Today Colorado moved from Stay-at-home to Safer-at-home. Theoretically, we could have all gotten together to play our games in the same room. We had plans to. And then at the very last moment, they fell apart. We finally had the chance to put up to ten of us in the same place, and the person who originally offered to host said "Oh, I forgot, can we skip it tonight?" So much for socializing. How sad are we?
We had about six days' worth of canned dog food left as of this morning. It was time to brave the wild frontier of Costco. We weren't actually out of a whole lot of other things, but these days, one stocks up when the opportunity presents itself.

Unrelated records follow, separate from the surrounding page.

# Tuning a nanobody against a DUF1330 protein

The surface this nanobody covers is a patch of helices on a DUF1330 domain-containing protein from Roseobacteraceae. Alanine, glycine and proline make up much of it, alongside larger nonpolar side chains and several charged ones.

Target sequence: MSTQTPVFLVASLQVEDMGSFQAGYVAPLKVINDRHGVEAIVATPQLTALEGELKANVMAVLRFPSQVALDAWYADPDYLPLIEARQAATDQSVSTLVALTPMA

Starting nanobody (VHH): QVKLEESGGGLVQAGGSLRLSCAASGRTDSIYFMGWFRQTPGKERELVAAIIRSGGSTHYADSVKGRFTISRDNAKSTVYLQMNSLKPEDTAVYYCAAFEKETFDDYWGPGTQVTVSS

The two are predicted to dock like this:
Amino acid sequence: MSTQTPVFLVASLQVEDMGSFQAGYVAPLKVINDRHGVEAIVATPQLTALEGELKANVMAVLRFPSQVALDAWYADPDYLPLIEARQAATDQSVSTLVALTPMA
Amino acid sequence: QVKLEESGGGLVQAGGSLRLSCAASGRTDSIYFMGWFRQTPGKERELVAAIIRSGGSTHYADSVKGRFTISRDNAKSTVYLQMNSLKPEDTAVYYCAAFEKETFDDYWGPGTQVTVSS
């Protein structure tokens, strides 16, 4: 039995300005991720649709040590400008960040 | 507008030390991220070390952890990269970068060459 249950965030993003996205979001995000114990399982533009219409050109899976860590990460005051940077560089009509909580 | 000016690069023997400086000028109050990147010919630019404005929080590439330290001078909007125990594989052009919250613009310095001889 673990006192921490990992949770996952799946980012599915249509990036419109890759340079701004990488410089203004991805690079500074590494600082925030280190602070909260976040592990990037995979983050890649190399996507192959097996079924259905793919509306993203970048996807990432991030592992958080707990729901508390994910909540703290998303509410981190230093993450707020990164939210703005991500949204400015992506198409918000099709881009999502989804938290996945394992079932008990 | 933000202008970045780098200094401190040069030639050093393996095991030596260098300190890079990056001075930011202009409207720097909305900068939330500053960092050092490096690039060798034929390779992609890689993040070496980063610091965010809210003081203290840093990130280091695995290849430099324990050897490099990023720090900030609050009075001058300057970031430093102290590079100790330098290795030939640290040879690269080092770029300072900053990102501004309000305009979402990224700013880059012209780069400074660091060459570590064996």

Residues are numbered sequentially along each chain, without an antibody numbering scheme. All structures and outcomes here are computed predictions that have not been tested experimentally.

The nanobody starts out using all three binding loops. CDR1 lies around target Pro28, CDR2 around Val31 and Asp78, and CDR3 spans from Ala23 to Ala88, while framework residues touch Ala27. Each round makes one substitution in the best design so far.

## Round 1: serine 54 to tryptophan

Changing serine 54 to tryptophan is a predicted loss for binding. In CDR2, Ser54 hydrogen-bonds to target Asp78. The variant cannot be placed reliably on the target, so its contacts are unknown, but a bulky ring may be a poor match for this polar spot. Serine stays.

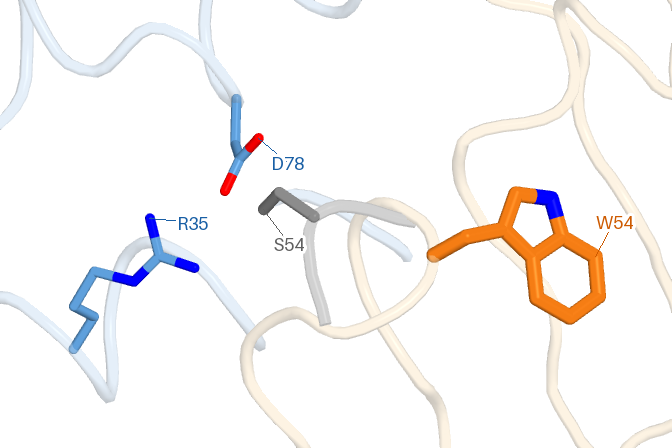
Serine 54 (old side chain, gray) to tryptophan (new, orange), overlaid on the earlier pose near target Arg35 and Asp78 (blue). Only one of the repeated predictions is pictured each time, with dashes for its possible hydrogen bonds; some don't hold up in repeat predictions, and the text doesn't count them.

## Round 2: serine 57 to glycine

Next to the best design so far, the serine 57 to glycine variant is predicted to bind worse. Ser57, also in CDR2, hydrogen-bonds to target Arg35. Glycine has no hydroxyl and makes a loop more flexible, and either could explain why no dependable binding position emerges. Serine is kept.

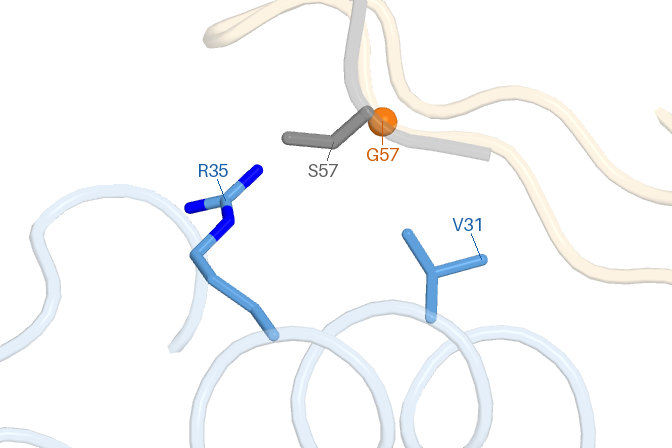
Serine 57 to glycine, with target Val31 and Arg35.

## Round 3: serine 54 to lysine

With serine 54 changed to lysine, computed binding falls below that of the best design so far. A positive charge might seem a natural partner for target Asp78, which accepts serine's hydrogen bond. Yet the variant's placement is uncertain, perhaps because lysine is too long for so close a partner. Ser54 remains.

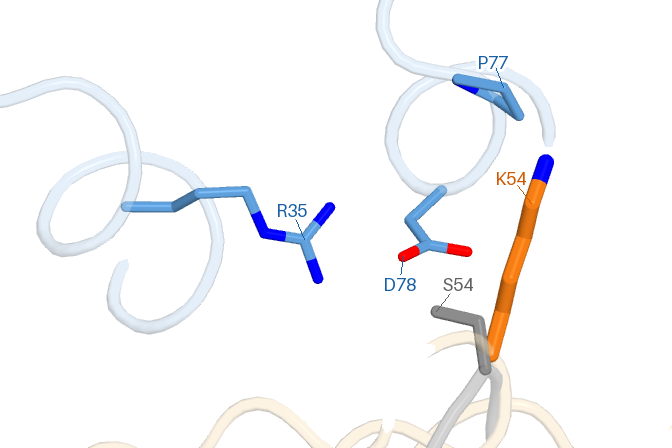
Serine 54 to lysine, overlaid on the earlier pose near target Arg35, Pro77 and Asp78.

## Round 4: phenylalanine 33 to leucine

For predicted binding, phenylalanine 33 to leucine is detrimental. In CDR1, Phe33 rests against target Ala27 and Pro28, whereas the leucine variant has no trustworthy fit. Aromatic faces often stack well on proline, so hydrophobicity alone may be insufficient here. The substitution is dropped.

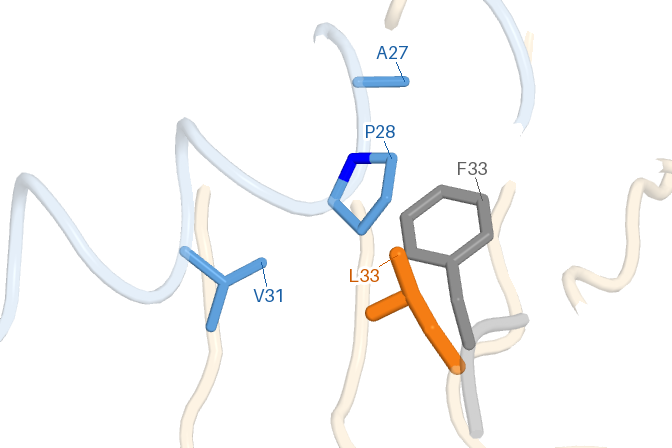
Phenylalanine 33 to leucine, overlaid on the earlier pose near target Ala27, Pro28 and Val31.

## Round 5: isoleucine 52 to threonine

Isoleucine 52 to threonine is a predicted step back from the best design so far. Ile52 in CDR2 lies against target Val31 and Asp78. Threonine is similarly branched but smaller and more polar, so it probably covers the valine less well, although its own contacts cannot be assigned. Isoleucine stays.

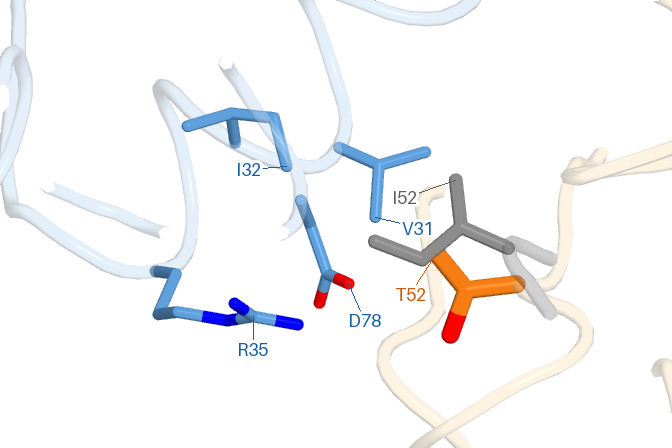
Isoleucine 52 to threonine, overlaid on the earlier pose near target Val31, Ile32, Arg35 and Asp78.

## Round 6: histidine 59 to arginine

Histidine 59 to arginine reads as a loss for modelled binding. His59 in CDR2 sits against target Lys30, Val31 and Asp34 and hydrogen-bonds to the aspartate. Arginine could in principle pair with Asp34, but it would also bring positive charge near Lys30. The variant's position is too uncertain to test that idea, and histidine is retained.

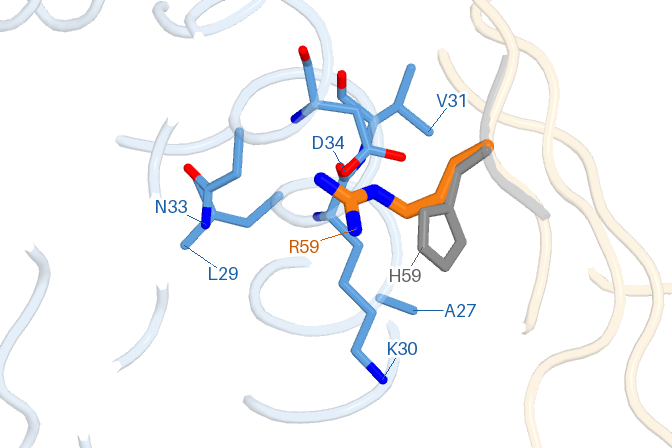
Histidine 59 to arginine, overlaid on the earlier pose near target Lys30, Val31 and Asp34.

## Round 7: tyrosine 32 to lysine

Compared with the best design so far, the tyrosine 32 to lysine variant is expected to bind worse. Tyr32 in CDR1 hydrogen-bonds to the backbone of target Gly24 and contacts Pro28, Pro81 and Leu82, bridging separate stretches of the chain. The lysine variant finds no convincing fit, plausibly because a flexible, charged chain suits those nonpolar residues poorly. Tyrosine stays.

I experienced no small level of anxiety and outright fear at the prospect of being out in that sort of crowd, and it was definitely a challenge keeping good distance between other shoppers. When I couldn't avoid squeezing past other people, I tried to hold my breath (even under the mask), turn my face away from them, and not actually touch anyone else's body or cart. I have no idea whether I succeeded every time.
We had no self control. I actively discouraged it. If there was an item I thought we might run out of in the next two months, into the cart it went. Or into the second cart. Yes, it took two. It was a good thing that my car is of modest size, or we would have spent the kids' inheritance loading up on pandemic food supplies. Once we had paid and approached the line to leave, we had to steer off to one side and I waited next to the services brochures while he made an appointment to have his snow tires removed. I listened to a lot of people chat to each other when they passed me. One woman was saying to her partner, "This is what happens when you don't go to Costco for three months. This is how you end up with flatbeds." I saw her partner was also pushing a full flatbed cart, and I laughed and said, "And that's how we filled two buggies." Say what you will, we are not going to run out of chocolate syrup or ketchup well until next year. Or the one after it.